Below is the tax treatment for capital gains on sale of foreign shares in India:
|Type of Security||Period of Holding||Capital Gain||Tax Rate|
|Foreign Share||More than 24 months||Long Term Capital Gain (LTCG) u/s 112||20% with Indexation|
|Foreign Share||Up to 24 months||Short Term Capital Gain (STCG)||Slab Rates|
The rate of exchange for the calculation of capital gains in rupees shall be the telegraphic transfer buying rate of such currency as on the last day of the month immediately preceding the month in which the capital asset is transferred.
Tax on US Equity & Investments – Disclosure in ITR
The taxpayer needs to report income from investments in the US market in the Income Tax Return in India.
- Dividend Income on foreign shares should be reported under Schedule IFOS
- Capital Gains on sale of foreign shares should be reported under Schedule CG
- Investments held by the taxpayer in the US market must be disclosed under Schedule FA i.e.

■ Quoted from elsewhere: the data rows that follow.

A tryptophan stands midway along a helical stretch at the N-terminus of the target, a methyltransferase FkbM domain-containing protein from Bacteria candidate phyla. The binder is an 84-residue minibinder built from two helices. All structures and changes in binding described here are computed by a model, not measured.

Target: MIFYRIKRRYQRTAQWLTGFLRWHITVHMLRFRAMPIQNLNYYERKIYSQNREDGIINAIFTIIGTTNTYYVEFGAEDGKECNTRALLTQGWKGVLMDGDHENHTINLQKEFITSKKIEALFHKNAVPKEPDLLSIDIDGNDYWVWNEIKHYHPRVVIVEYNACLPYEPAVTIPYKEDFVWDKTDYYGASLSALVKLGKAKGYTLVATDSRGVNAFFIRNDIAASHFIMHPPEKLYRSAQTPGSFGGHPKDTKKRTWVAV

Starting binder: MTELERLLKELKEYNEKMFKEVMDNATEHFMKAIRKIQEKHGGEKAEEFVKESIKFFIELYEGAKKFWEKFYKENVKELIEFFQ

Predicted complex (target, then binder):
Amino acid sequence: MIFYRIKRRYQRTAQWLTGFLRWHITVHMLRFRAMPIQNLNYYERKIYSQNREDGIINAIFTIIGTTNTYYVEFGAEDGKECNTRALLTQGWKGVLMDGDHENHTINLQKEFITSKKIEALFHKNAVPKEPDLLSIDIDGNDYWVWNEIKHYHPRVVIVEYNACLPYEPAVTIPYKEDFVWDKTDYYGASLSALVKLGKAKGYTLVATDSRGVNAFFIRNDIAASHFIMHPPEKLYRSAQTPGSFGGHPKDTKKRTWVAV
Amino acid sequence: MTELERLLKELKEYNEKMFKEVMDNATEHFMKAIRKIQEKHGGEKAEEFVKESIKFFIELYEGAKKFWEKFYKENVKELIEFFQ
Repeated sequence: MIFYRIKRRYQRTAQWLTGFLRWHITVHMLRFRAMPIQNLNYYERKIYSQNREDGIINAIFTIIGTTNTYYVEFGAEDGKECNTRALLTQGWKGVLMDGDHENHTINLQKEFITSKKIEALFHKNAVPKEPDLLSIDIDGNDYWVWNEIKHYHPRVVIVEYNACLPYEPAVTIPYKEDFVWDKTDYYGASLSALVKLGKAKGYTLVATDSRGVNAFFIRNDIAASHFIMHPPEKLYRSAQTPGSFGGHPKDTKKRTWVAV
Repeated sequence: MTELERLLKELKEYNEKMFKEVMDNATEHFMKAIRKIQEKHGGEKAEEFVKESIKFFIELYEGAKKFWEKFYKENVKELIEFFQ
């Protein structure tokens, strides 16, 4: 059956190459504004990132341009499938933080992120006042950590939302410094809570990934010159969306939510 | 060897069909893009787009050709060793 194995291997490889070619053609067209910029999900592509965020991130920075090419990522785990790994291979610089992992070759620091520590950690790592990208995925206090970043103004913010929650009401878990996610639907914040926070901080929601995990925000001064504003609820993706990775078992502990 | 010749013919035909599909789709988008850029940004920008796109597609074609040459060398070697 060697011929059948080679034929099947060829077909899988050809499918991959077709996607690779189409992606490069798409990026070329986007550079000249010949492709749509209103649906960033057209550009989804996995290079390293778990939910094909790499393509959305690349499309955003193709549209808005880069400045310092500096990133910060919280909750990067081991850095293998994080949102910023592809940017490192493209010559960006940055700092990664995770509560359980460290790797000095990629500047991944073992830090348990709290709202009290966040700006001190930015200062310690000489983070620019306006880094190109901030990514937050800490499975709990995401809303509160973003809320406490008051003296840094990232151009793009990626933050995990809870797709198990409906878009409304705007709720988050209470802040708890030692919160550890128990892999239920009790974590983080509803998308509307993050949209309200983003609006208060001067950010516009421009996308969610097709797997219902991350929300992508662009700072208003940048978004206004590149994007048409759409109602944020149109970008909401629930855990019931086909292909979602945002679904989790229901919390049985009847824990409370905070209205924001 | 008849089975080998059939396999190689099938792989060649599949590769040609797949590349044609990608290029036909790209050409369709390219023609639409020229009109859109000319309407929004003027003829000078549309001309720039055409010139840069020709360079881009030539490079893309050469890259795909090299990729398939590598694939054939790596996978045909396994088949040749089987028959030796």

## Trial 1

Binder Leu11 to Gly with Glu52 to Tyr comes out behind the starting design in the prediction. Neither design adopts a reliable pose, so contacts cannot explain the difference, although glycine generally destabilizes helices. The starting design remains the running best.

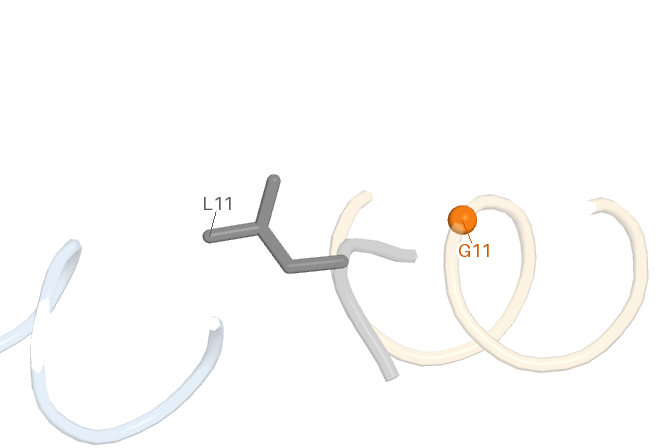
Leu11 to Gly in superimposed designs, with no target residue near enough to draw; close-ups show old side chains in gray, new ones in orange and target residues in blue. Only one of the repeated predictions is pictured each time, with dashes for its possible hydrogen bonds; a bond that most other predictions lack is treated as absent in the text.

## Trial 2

Foreign Assets
- To claim foreign tax credit, details must be reported in Schedule TR i.e. Tax Relief to claim relief of taxes paid outside India
Investor needs to file form 67 on Income tax e-filing website to claim foreign tax credit.
The investor should file ITR-2/ITR-3 and report income from the sale of Foreign Shares as Capital Gains.
Tax on sale of Foreign Shares is as follows:
LTCG – 20% without indexation
STCG – slab rates
Moreover, the investor shall declare details of Foreign Shares should in Schedule FA i.e. Schedule Foreign Assets of the ITR.
There are two methods to claim DTAA tax relief – exemption method and tax credit method.
– By exemption method, income is taxable in one country and exempt in another.
– In the tax credit method, where the income is taxable in both countries, tax relief is available in the country of residence.
No, If you are an NRI you need not to pay any tax in India on Income from Investment in US Equity Market in India.
It shall be the TTBR rate i.e. telegraphic transfer buying rate of such currency as on the last day of the previous month in which the capital asset is transferred.